Moliere’s 1962 lines of comedic verse has been immaculately sliced by former National Poet of Scotland, Liz Lochhead, into a dirty Scottish one-act quickie starring a quartet of Scotland’s finest, and the result, as the Scots would say, is ‘pure dead brilliant’.
While the design of a sheep’s attire changes with the times, the notion of a wolf in sheep’s clothing is timeless.
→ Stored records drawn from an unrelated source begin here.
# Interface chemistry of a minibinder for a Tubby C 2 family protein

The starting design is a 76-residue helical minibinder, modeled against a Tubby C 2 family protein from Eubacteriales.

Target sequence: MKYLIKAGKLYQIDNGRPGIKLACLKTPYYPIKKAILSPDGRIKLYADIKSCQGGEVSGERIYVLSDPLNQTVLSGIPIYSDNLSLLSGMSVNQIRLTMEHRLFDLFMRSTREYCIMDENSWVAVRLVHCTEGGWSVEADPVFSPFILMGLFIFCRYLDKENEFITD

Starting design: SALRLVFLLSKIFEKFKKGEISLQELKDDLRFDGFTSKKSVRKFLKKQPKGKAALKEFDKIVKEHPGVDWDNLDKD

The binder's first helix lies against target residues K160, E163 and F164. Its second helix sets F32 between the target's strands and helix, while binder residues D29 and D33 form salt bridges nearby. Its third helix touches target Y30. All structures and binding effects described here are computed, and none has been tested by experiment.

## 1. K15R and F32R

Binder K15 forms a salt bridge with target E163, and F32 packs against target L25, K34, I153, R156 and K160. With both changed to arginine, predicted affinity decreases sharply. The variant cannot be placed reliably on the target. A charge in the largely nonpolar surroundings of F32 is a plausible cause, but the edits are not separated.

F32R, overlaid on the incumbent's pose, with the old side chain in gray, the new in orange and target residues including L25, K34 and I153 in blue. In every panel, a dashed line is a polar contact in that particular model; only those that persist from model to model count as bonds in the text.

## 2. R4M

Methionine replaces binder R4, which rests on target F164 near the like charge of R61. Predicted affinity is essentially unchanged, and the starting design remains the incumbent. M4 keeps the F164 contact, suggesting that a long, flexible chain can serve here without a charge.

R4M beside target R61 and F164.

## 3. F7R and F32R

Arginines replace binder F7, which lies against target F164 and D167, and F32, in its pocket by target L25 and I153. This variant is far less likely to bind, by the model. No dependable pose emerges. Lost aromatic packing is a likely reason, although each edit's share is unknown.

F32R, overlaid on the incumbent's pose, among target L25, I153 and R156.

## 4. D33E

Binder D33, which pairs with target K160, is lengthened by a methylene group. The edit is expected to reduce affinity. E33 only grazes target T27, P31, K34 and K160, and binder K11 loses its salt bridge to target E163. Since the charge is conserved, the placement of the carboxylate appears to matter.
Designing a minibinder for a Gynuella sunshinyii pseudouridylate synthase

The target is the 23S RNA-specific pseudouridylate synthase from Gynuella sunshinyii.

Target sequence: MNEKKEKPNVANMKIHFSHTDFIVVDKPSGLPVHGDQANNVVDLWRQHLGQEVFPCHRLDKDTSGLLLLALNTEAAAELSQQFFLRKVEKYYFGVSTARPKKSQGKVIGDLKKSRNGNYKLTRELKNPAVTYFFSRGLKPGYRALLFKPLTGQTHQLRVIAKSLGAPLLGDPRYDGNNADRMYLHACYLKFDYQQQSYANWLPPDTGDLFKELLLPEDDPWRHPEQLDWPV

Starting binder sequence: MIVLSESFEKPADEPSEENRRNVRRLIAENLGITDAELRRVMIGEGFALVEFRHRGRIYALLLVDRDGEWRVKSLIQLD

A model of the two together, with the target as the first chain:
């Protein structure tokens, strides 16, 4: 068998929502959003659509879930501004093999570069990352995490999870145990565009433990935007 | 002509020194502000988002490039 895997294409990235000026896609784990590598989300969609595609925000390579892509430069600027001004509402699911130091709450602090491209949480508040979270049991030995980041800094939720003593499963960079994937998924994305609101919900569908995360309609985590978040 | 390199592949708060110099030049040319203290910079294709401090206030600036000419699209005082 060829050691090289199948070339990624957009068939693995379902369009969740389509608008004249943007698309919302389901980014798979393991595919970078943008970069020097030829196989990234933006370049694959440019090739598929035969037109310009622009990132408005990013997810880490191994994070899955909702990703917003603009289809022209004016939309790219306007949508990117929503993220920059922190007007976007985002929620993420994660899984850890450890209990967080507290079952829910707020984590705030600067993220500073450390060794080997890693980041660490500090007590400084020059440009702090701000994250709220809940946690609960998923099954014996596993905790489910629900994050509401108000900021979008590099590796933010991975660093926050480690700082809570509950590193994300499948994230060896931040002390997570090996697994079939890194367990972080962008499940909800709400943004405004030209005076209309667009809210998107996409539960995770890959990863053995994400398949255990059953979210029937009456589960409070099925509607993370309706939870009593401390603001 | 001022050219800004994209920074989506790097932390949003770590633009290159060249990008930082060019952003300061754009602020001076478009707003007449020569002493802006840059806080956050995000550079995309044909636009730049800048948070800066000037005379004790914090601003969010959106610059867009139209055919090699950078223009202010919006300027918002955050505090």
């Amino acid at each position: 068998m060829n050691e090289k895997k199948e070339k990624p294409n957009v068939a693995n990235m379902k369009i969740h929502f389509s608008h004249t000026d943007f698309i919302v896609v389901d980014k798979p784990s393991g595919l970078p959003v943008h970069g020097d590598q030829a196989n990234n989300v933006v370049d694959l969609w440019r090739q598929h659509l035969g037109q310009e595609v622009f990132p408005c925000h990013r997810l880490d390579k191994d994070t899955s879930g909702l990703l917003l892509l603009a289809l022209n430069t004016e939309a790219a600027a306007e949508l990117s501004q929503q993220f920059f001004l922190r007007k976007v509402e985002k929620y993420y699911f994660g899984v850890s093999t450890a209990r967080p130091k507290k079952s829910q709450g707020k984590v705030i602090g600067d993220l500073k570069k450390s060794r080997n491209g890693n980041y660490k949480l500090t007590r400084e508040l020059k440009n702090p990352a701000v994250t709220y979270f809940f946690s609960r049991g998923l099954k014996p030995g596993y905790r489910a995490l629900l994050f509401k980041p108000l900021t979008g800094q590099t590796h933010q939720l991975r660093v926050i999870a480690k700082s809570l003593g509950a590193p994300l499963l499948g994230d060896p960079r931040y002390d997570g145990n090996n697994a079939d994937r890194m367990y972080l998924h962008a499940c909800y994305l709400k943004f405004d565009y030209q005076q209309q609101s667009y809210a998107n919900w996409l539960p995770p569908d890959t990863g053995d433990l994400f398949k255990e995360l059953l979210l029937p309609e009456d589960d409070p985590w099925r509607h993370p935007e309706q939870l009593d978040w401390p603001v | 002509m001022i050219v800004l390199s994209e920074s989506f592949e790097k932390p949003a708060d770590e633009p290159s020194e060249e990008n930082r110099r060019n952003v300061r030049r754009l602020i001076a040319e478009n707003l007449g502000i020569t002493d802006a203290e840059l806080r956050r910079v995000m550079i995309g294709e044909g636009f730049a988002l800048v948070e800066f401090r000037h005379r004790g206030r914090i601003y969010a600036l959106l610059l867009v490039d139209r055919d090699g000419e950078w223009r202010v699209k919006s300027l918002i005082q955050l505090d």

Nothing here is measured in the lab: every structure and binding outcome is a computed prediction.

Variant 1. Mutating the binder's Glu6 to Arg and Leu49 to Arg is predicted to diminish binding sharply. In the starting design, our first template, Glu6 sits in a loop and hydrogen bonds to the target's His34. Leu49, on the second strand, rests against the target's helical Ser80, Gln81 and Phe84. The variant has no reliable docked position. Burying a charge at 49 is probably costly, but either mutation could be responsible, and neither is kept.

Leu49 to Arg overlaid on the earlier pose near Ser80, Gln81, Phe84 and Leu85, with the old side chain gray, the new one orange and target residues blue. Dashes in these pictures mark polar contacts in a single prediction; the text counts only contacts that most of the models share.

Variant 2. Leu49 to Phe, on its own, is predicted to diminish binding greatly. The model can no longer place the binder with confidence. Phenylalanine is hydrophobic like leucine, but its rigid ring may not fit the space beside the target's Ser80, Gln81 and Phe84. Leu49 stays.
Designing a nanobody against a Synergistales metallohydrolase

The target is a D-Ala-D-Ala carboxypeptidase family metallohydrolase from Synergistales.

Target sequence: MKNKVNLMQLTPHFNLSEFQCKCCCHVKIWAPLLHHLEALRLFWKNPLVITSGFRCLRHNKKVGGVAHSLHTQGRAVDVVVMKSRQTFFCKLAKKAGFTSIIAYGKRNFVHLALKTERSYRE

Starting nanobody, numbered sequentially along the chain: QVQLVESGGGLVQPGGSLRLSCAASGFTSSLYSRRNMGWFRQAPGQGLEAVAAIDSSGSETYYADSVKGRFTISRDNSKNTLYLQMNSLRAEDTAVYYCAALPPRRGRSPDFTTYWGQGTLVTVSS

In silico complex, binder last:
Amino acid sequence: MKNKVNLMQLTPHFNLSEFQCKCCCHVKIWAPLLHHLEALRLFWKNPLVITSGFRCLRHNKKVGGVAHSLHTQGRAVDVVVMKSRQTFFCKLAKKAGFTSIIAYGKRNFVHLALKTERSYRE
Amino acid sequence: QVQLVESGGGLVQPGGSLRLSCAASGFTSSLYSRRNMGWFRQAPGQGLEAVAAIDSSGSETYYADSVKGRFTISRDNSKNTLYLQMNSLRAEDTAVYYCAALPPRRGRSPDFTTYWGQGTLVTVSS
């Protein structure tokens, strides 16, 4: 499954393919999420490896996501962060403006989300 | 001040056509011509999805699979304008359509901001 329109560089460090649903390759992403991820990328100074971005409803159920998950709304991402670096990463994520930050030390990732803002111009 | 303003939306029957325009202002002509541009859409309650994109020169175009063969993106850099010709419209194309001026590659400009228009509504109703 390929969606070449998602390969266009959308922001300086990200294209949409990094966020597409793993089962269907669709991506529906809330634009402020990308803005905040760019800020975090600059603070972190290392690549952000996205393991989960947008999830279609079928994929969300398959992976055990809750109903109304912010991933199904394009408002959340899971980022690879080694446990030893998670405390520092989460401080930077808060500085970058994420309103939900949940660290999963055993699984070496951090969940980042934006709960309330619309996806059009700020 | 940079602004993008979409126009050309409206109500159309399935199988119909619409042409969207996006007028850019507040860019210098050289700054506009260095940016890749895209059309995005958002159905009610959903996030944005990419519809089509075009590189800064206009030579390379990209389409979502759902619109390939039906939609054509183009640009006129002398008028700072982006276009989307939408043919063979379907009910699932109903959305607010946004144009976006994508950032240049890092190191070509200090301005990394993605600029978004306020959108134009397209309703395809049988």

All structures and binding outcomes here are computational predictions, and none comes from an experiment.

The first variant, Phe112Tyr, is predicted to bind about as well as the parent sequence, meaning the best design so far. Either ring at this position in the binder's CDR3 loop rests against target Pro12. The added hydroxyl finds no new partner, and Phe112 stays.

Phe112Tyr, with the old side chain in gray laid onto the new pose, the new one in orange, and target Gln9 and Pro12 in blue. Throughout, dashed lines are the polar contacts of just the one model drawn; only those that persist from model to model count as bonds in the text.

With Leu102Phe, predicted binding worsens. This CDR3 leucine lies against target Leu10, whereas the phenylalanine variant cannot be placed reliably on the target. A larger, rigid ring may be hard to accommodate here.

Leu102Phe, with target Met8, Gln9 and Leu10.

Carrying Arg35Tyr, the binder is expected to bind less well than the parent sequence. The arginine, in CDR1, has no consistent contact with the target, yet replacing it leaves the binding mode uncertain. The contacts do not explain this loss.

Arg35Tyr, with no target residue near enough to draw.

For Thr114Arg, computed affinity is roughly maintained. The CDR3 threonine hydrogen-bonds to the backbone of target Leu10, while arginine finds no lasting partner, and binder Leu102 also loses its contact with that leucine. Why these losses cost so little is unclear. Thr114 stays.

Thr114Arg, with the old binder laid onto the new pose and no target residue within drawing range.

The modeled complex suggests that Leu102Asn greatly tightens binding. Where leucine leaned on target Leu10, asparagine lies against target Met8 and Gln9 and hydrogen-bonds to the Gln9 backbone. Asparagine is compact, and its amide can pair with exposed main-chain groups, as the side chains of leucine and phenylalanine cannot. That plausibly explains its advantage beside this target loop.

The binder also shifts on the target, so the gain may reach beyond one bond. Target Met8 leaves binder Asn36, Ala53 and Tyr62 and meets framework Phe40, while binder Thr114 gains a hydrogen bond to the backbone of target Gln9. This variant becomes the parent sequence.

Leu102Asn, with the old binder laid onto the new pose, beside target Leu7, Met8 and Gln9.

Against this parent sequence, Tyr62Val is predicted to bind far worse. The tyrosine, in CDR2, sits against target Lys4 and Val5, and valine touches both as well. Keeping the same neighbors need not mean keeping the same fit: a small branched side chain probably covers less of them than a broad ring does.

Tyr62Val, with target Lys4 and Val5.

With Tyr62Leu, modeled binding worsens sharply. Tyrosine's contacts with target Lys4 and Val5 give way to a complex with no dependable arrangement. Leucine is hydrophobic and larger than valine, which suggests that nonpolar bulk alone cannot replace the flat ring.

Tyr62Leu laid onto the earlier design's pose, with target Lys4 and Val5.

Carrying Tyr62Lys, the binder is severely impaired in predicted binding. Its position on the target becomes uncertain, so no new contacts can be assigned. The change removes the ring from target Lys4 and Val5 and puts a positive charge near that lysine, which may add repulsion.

Moliere’s Tartuffe, or The Imposter, is as relevant to the age of #metoo and virtue-signalling social media wellness gurus as it was when suppressed by King Louis XIV following its 1664 premiere in Versailles.
Lochhead’s adaptation, under the helm of comic-actor-turned-director Tony Cownie, has been transplanted from the Parisian lush ante-chambers of the 1660s to a homely Scottish living room of the 1940s; still a time when the master of the house was to be obeyed, men of faith were to be revered, and women were to marry who they were told.
While Moliere’s cast of characters has been reduced from more than a dozen to four, and his French rhyming couplets have been rephrased in the Scots’ dialect, this truncated rendition still hits all the beats of the original.
For an Australian audience, the Scots’ dialect sits in an uneasy territory; it is almost entirely discernible to the native English speaker, and, for those of Anglo-Saxon ancestry, the language is perhaps buried somewhere deep in the DNA. The surtitles provided, though, are a relief, but also a partial distraction from the fine comedic characterisations on display.
Harry Ward, a new addition to the cast, as the hapless Orgon, is suitably pitiful and inept, as he was slowly guided towards reason by the fiery and lusty Nicola Roy as Elmire and Joyce Falconer as the wise and forthright maid Dorine.
The fate of the play, though, like the fate of the Orgon household, depends upon the wily and duplicitous manipulator, the spiritual narcissist Tartuffe, played by Andy Clark, who returns to Holden Street and the Adelaide Fringe after an eight-year absence. Clark, like a certified sociopath, effortlessly transforms from pleading succubus to striking serpent when the occasion suits. His menace when in the ascendency, when his plot has ripened, is fearful.
Moliere’s Tartuffe by Liz Lochhead is an ideal introduction to the work, or alternatively, a worthy addition to the catalogue of adaptations. This production is no imposter, it is the real deal.